Exhibit 10.49
EXECUTION COPY
ASSIGNMENT AND ASSUMPTION AGREEMENT
This Assignment and Assumption Agreement is made and entered into as of
the 1st day of April, 1998, by and between Spardee's Realty, Inc., an Alabama
corporation (the "Assignor"), and Quincy's Realty, Inc., an Alabama corporation
(the "Assignee").
Reference is made to that certain Loan Agreement, dated as of November
1, 1990, between the Assignor, as borrower, and Secured Restaurants Trust (the
"Issuer") in the original principal amount of One Hundred Thirty Million Dollars
($130,000,000) (as amended as of the date hereof, the "Spardee's Loan
Agreement"). Capitalized terms used herein and not otherwise defined shall have
the meanings assigned to them in the Spardee's Loan Agreement. The Spardee's
Loan Agreement was entered into concurrently with that certain Loan Agreement,
dated as November 1, 1990, between Assignee, as borrower, and the Issuer, in the
original principal amount of Ninety-Five Million Dollars ($95,000,000) (as
amended as of the date hereof, the "Quincy's Loan Agreement", and collectively
with the Spardee's Loan Agreement, the "Loan Agreements"), and certain other
agreements and instruments relating to the Loan Agreements (the "SRT Financing
Documents").
Reference is also made to the Stock Purchase Agreement dated February
18, 1998 among Advantica Restaurant Group, Inc. ("Advantica"), Spartan Holdings,
Inc. ("Spartan"), Flagstar Enterprises, Inc. ("FEI"), and CKE Restaurants, Inc.
("Purchase Agreement") pursuant to which Spartan has this day sold to CKE
Restaurants, Inc. (the "Buyer") the stock of FEI (the "FEI Stock Sale").

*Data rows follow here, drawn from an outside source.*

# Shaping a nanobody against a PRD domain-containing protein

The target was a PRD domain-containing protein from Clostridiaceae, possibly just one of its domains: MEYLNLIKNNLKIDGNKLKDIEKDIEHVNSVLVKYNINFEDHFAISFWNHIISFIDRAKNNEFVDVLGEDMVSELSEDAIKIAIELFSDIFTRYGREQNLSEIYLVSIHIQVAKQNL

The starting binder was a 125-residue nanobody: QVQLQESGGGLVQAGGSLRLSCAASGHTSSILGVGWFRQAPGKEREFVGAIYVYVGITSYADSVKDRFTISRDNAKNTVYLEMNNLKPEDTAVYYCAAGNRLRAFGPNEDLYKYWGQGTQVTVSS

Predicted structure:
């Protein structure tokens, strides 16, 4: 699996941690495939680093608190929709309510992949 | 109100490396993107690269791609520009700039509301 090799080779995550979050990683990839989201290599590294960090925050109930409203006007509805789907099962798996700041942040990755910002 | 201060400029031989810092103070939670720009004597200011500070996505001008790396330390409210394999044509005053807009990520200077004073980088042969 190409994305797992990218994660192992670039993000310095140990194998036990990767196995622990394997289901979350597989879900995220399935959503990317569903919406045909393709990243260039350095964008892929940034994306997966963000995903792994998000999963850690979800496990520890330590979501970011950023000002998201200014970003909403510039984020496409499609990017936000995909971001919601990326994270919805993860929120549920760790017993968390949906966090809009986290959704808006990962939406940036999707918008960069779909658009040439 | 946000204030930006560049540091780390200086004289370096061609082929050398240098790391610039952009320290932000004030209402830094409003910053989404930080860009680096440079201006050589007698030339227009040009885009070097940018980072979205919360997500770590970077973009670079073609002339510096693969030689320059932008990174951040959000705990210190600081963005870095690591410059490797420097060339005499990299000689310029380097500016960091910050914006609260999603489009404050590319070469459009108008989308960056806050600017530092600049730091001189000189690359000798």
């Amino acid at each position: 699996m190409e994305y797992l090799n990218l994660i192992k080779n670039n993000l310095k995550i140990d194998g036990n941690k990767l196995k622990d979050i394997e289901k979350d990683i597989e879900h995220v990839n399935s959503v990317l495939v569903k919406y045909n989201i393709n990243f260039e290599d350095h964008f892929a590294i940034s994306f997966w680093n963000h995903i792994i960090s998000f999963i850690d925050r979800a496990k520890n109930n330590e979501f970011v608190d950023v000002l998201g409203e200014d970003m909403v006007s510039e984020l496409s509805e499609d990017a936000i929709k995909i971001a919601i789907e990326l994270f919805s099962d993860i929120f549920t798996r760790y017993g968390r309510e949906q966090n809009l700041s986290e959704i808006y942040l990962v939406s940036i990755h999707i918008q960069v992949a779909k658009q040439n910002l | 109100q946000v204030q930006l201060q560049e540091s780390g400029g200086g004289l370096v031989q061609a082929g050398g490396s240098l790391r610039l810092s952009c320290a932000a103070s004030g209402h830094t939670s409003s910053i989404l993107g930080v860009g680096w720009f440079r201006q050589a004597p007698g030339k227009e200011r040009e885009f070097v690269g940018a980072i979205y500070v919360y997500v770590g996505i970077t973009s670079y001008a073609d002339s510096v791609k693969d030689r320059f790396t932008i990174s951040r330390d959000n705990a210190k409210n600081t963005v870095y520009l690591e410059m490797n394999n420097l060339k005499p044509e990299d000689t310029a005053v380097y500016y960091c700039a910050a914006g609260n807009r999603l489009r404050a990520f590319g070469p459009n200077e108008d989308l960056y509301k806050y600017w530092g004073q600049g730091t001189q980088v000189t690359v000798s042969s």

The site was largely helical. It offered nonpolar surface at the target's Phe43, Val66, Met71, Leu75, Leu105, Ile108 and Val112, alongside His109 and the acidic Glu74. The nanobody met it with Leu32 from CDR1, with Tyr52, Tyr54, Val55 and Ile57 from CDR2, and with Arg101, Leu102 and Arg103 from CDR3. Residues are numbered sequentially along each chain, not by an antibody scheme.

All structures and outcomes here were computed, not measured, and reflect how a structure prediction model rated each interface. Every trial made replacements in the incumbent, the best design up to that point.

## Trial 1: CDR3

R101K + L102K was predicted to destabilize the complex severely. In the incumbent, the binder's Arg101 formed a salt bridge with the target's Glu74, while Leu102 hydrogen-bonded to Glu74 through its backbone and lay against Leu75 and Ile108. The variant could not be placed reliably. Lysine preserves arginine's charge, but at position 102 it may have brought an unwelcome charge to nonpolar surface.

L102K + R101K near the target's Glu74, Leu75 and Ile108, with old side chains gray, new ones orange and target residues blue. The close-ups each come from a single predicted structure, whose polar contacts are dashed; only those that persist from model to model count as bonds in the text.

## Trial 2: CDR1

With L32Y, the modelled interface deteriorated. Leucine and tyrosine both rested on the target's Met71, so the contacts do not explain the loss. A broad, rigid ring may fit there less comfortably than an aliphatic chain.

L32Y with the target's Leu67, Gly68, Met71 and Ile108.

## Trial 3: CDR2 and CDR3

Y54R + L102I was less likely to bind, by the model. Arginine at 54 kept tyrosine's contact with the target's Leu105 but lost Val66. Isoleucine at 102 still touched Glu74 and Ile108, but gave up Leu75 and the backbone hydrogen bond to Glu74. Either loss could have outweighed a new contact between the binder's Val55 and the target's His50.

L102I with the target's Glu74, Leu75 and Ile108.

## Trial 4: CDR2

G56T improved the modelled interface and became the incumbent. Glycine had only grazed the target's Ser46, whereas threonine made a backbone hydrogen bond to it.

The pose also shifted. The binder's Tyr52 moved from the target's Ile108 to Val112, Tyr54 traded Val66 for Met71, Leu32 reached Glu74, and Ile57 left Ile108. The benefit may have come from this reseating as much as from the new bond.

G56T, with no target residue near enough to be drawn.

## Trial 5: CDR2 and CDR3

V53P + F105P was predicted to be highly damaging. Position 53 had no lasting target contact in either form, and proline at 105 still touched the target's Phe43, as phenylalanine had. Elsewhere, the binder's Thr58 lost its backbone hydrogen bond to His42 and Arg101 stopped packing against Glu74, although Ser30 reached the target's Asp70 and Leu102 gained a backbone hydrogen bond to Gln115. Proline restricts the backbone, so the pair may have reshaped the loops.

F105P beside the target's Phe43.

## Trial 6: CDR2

The
Assignor is the wholly owned subsidiary of FEI. Under the provisions of the
Purchase Agreement, Advantica and Spartan are required, among other things, as
applicable, to deliver to Buyer evidence of the release of FEI and the Assignor
and their assets from any obligations and liens relating to the SRT Financing
Documents.
Concurrently with the closing of the FEI Stock Sale (the "Closing") and
in order to effect the release of certain obligations and liens relating to the
SRT Financing Documents in connection therewith, Advantica, Spartan, the
Assignor and the Assignee, together with the other requisite parties to the SRT
Financing Documents, have undertaken to effect a defeasance of the Mortgage
Notes underlying the Loan Agreements in accordance with the terms of such Loan
Agreements (and certain waivers, consents, and directions from the Controlling
Party provided pursuant to the terms and provisions of the SRT Financing
Documents) (the "Defeasance Transaction"). As a result of the Defeasance
Transaction, among other things, FEI and the Assignor and their assets shall be
released from any obligations and liens relating to the SRT Financing Documents,
and the other Collateral under the Collateral Assignment Agreement (other than
the Borrower Collateral (as defined in the Second Amendment to the Loan
Agreement)) shall be released from any lien, security interest or encumbrance,
charge or other claim of any kind, character or nature whatsoever securing,
arising out of or in any way connected with or relating to the SRT Financing
Documents.
In order to effect such Defeasance Transaction and the release of FEI
and the Assignor in connection therewith, Assignee is required to (a) assume all
of the obligations and take an assignment of the rights of Assignor under the
Spardee's Loan Agreement and the Mortgage Notes thereunder and (b) take an
assignment of all amounts held (including all cash, Eligible Investments and
Defeasance Eligible Investments already on deposit with the Collateral Agent) by
the Collateral Agent in the name of Assignor in the Accounts (as defined in the
Collateral Assignment Agreement) (the "Spardee's Reserve Amount"). Concurrently
with the execution and delivery of this Assignment and Assumption Agreement, and
the consummation of the FEI Stock Sale, Assignee shall also receive a portion of
the proceeds of the FEI Stock Sale to be used for the purchase of Defeasance
Eligible Investments sufficient, together with the (i) Spardee's Reserve Amount,
and (ii) all amounts (including all cash, Eligible Investments (to be liquidated
in connection herewith) and Defeasance Eligible Investments already on deposit
with the Collateral Agent) held by the Collateral Agent in the name of Assignee
in the Accounts, and application of all such cash and Eligible Investments
described in (i) and (ii) to purchase Defeasance Eligible Investments to effect
the Defeasance Transaction.
In consideration of the foregoing, the Assignor hereby transfers and
assigns to Assignee all of Assignor's right, title and interest in and to the
Spardee's Loan Agreement and the Mortgage Notes thereunder and any related Loan
Documents, as applicable, and all of Assignor's right, title and interest in and
to the Spardee's Reserve Amount, and Assignee hereby assumes all liabilities and
obligations and agrees to perform and discharge each and all obligations of
Assignor under the Spardee's Loan Agreement and the Mortgage Notes thereunder
and any related Loan Documents, as applicable, and in respect of the Spardee's
Reserve Amount, when and as the same become due.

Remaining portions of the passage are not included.